Try to do the same with the other end of the interval and to compare the integrand with an integrable function.

Added: For the other end you should be able to see that

$$ \frac {{u}^{2}{{\rm e}^{u}}}{ \left( {{\rm e}^{u }}-1 \right) ^{2}}\sim_{u\sim \infty} \frac {{u}^{2}{{\rm e}^{u}}}{ ({{\rm e}^{u }}) ^{2}}=\dots\,. $$

Answer 3

The integrand function is integrable over the $I=[0,1]$ interval since it is continuous over there. Moreover, for any $x\geq 1$ we have $\log(1+x)\leq x^{3/7}$, hence the integrand function is integrable over $[1,+\infty)$ since it is positive and bounded by the integrable function $\frac{1}{x^{8/7}}$.

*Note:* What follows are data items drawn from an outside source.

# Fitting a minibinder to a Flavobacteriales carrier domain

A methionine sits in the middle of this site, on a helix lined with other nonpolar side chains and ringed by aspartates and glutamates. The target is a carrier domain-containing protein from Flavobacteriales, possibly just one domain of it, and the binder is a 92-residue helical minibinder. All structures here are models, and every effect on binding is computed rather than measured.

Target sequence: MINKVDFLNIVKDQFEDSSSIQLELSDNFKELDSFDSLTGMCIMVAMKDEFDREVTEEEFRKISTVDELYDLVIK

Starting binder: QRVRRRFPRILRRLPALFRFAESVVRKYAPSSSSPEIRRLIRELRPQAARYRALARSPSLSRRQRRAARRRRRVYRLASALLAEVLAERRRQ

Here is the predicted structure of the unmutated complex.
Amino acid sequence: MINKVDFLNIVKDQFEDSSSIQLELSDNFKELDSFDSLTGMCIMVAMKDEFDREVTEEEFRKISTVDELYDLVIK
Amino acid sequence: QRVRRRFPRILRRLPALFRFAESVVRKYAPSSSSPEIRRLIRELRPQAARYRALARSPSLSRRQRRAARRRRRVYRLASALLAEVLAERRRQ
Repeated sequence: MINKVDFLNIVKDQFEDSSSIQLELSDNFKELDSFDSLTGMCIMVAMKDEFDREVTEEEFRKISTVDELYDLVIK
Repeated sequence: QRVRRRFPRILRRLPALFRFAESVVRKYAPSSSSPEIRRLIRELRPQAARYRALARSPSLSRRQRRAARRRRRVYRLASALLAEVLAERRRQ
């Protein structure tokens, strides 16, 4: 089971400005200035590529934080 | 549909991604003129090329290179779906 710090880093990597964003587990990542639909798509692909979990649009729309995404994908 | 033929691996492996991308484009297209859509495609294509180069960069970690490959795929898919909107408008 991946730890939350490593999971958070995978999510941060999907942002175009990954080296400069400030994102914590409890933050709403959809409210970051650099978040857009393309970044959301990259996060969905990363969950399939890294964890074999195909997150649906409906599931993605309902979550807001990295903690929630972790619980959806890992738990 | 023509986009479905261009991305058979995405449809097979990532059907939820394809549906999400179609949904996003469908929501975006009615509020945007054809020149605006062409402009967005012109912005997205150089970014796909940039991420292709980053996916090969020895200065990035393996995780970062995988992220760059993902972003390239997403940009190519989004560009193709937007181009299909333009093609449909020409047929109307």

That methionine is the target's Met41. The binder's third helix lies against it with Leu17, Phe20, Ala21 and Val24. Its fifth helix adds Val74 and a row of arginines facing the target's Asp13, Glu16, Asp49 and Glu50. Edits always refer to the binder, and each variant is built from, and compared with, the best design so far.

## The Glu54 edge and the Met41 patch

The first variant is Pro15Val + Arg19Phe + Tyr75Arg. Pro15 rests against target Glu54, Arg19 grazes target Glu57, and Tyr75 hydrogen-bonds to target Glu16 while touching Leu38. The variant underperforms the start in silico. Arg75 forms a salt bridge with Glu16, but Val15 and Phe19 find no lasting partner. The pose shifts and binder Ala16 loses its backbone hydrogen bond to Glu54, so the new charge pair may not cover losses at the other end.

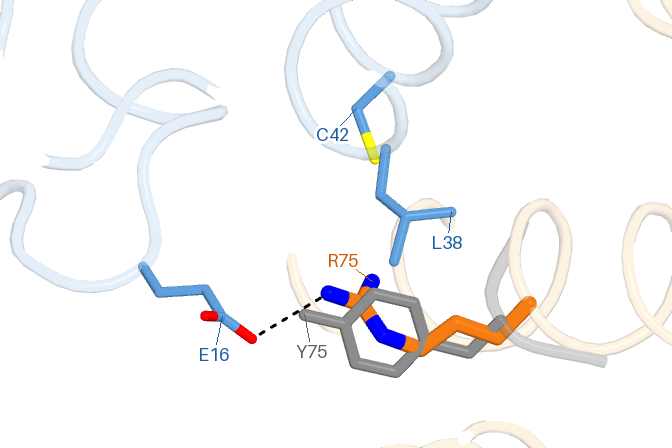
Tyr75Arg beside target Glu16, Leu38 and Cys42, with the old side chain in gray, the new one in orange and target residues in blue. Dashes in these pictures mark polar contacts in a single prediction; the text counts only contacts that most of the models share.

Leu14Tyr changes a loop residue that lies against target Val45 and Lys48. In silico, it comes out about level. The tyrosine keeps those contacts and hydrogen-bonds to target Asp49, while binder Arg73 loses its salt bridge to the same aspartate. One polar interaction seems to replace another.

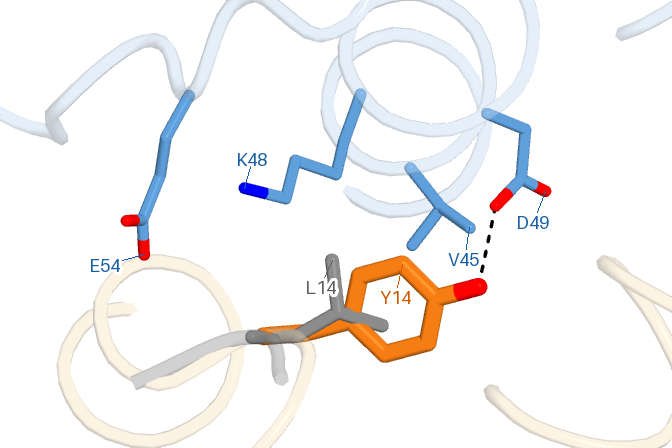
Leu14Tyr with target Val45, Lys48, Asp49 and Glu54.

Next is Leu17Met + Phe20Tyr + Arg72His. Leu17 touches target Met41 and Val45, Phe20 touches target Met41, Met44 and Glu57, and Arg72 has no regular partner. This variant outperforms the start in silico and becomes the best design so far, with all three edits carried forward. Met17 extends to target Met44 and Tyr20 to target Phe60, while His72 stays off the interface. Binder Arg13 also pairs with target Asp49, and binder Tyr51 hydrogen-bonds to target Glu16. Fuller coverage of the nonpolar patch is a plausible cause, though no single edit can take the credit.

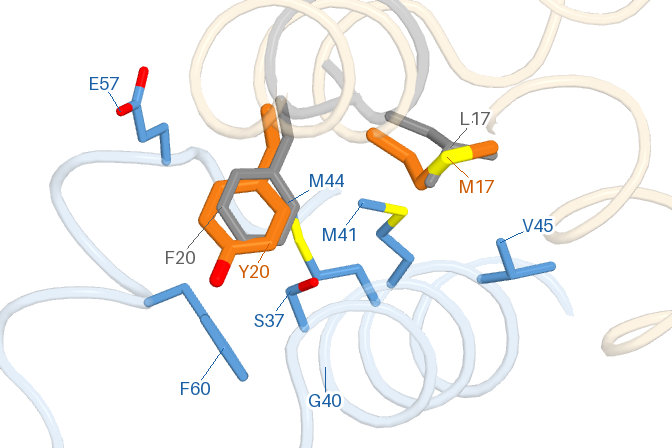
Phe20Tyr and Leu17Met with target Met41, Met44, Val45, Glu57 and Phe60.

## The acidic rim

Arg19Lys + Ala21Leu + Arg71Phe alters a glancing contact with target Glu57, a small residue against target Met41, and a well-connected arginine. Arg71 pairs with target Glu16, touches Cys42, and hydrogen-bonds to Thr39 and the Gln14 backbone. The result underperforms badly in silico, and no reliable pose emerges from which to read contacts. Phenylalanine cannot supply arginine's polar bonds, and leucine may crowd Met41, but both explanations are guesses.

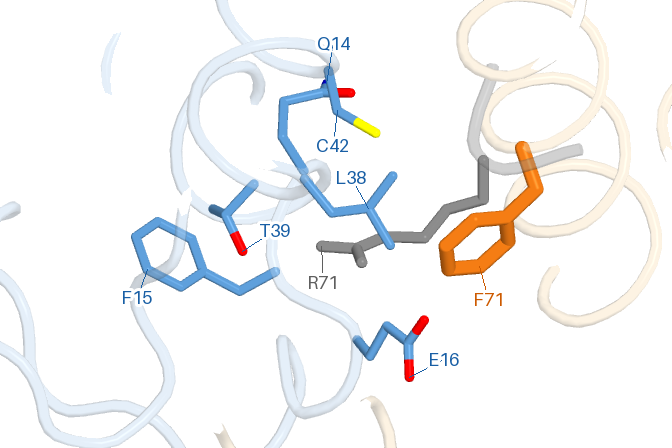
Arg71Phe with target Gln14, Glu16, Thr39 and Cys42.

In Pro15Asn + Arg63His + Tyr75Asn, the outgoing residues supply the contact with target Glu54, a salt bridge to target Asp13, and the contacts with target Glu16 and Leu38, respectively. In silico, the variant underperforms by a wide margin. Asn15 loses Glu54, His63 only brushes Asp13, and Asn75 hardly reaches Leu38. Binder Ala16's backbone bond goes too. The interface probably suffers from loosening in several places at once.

By exploiting the change of variable suggested by Mhenni Benghorbal, an integration by parts and a geoemtric series, you can also check that: $$\int_{0}^{+\infty}\frac{\log^2(1+x)}{x^2}\,dx = 2\sum_{n=1}^{+\infty}\frac{1}{n^2}=\frac{\pi^2}{3}.$$

Answer 4

If you don't mind, I would like to evaluate this integral. \begin{align} \int^\infty_0\frac{\ln^2(1+x)}{x^2}dx\tag1 &=2\int^\infty_0\frac{\ln(1+x)}{x(1+x)}dx\\\tag2 &=2\left[\int^1_0\frac{\ln(1+x)}{x(1+x)}dx+\int^1_0\frac{\ln\left(1+\frac{1}{x}\right)}{1+x}dx\right]\\\tag3 &=2\left[\int^1_0\frac{\ln(1+x)}{x}dx-\int^1_0\frac{\ln x}{1+x}dx\right]\\\tag4 &=2\left[-\mathrm{Li}_2(-1)-\sum_{n \ge 0}(-1)^n\int^1_0x^n\ln{x}dx\right]\\\tag5 &=2\left[\frac{\pi^2}{12}-\underbrace{\sum_{n \ge 1}\frac{(-1)^n}{n^2}}_{-\eta \ (2)}\right]\\\tag6 &=2\left(\frac{\pi^2}{12}+\frac{\pi^2}{12}\right)\\ &=\frac{\pi^2}{3} \end{align} It automatically follows that the integral converges.

Explanation:
$(1)$ Integrate by parts
$(2)$ Split the integral into $2$ and substitute $x \mapsto \frac{1}{x}$ for the second integral
$(3)$ Simplify using partial fractions and properties of logarithms
$(4)$ Expand $\frac{1}{1+x}$ as a series
$(5)$ Integrate by parts
$(6)$ $\eta (2)=(1-2^{1-2})\zeta(2)=\frac{\pi^2}{12}$

Answer 5

$\newcommand{\angles}[1]{\left\langle\, #1 \,\right\rangle} \newcommand{\braces}[1]{\left\lbrace\, #1 \,\right\rbrace} \newcommand{\bracks}[1]{\left\lbrack\, #1 \,\right\rbrack} \newcommand{\ceil}[1]{\,\left\lceil\, #1 \,\right\rceil\,} \newcommand{\dd}{{\rm d}} \newcommand{\ds}[1]{\displaystyle{#1}} \newcommand{\expo}[1]{\,{\rm e}^{#1}\,} \newcommand{\fermi}{\,{\rm f}} \newcommand{\floor}[1]{\,\left\lfloor #1 \right\rfloor\,} \newcommand{\half}{{1 \over 2}} \newcommand{\ic}{{\rm i}} \newcommand{\iff}{\Longleftrightarrow} \newcommand{\imp}{\Longrightarrow} \newcommand{\pars}[1]{\left(\, #1 \,\right)} \newcommand{\partiald}[3][]{\frac{\partial^{#1} #2}{\partial #3^{#1}}} \newcommand{\pp}{{\cal P}} \newcommand{\root}[2][]{\,\sqrt[#1]{\vphantom{\large A}\,#2\,}\,} \newcommand{\sech}{\,{\rm sech}} \newcommand{\sgn}{\,{\rm sgn}} \newcommand{\totald}[3][]{\frac{{\rm d}^{#1} #2}{{\rm d} #3^{#1}}} \newcommand{\verts}[1]{\left\vert\, #1 \,\right\vert}$ $\ds{\int_{0}^{\infty}{\ln^{2}\pars{1 + x} \over x^{2}}\,\dd x:\ {\large ?}}$.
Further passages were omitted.